Question:
Consider the function f(x) defined by
f(x) = (x^2 - 9) / (x - 3)
Evaluate the limit of f(x) as x approaches 3.
Find the vertical asymptote(s) of f(x).
Determine whether f(x) has a horizontal asymptote. If it does, find its equation. If it does not, explain why.
Determine whether f(x) has a removable discontinuity. If it does, find the value(s) of c such that f(x) = f(c) for all x ≠ c.
Answer:
f(3) = [(3^2) - 9] / (3 - 3)
The denominator becomes 0, which indicates potential discontinuity. However, we can simplify the expression by factoring the numerator:
f(3) = [(3 - 3)(3 + 3)] / 0
The numerator becomes 0 while the denominator remains 0. Therefore, we have an indeterminate form of 0/0, which requires further algebraic manipulation. Applying the limit laws, we can rewrite the expression:
f(3) = [(3)(6)] / 0
Here, we notice that the numerator is non-zero while the denominator is still 0. Hence, the limit of f(x) as x approaches 3 is undefined.
As x approaches infinity, we can evaluate the limit:
lim(x→∞) [(x^2 - 9) / (x - 3)] = lim(x→∞) [x^2 / x] = lim(x→∞) x = ∞
As x approaches negative infinity, we can evaluate the limit:
lim(x→-∞) [(x^2 - 9) / (x - 3)] = lim(x→-∞) [x^2 / x] = lim(x→-∞) x = -∞
From these calculations, we can observe that f(x) has no vertical asymptotes.
As x approaches infinity, we can evaluate the limit:
lim(x→∞) [(x^2 - 9) / (x - 3)] = lim(x→∞) [x^2 / x] = lim(x→∞) x = ∞
As x approaches negative infinity, we can evaluate the limit:
lim(x→-∞) [(x^2 - 9) / (x - 3)] = lim(x→-∞) [x^2 / x] = lim(x→-∞) x = -∞
Since the limits as x approaches infinity and negative infinity yield non-vertical lines, f(x) does not have a horizontal asymptote.

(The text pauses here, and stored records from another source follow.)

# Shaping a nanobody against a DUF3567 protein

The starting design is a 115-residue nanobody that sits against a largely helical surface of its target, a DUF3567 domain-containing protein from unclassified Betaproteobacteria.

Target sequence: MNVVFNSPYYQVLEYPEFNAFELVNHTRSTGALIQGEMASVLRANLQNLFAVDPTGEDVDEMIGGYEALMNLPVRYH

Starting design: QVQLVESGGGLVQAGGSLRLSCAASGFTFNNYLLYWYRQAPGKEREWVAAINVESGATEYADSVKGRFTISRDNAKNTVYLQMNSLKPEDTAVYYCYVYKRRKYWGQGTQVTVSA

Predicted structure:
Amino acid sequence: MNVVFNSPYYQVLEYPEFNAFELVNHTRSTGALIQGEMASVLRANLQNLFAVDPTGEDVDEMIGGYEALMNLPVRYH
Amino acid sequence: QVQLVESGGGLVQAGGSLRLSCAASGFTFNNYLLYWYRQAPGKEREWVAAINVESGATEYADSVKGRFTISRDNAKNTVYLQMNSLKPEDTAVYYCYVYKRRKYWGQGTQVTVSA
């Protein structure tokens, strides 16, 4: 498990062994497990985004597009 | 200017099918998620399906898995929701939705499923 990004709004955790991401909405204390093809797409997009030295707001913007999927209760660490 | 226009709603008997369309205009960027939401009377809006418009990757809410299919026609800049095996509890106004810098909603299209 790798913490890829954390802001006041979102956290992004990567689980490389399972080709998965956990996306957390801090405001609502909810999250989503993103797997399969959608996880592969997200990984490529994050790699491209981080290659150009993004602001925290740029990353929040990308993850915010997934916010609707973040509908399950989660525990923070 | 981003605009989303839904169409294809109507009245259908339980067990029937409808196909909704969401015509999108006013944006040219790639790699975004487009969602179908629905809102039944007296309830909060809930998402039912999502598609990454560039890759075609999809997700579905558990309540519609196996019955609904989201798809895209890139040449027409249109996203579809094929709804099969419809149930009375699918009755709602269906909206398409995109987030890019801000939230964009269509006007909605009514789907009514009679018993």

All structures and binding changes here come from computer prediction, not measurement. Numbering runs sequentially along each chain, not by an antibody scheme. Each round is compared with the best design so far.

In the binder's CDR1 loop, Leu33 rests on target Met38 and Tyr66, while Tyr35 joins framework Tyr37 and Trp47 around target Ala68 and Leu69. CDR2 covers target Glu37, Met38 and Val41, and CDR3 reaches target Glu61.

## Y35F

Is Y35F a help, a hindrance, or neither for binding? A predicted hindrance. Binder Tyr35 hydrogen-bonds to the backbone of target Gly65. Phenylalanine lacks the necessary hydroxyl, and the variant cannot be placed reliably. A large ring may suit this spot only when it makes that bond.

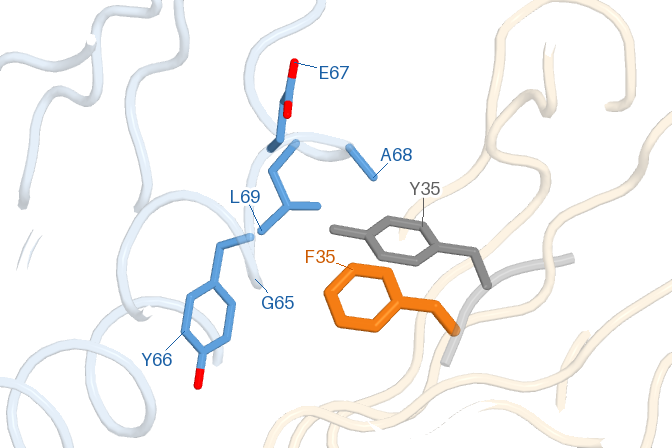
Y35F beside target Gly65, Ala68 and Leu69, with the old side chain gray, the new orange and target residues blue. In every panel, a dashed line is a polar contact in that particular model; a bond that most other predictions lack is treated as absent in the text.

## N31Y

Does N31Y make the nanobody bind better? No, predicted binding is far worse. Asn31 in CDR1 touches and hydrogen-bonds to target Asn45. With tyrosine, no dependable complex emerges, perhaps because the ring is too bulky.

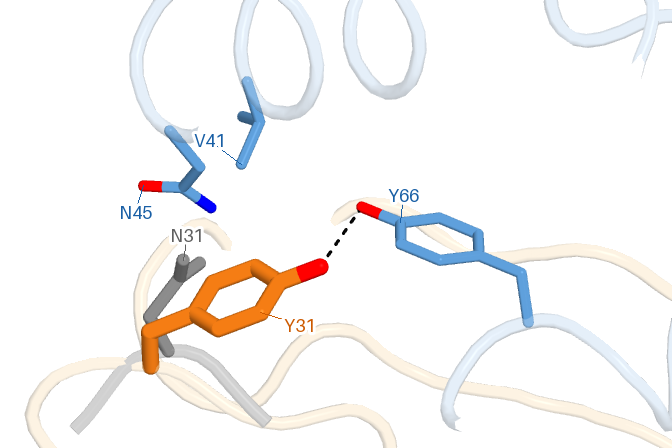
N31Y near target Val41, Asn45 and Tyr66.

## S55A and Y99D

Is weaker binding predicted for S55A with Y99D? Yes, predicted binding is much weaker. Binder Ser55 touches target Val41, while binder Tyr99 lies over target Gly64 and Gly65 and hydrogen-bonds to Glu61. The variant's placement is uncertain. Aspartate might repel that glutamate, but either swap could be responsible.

By simplifying the expression f(x) = (x^2 - 9) / (x - 3), we can rewrite it as:
f(x) = (x + 3), x ≠ 3
This simplified form represents a straight line with slope 1. Therefore, there is no value of c such that f(x) = f(c) for all x ≠ c, and thus, f(x) does not have a removable discontinuity.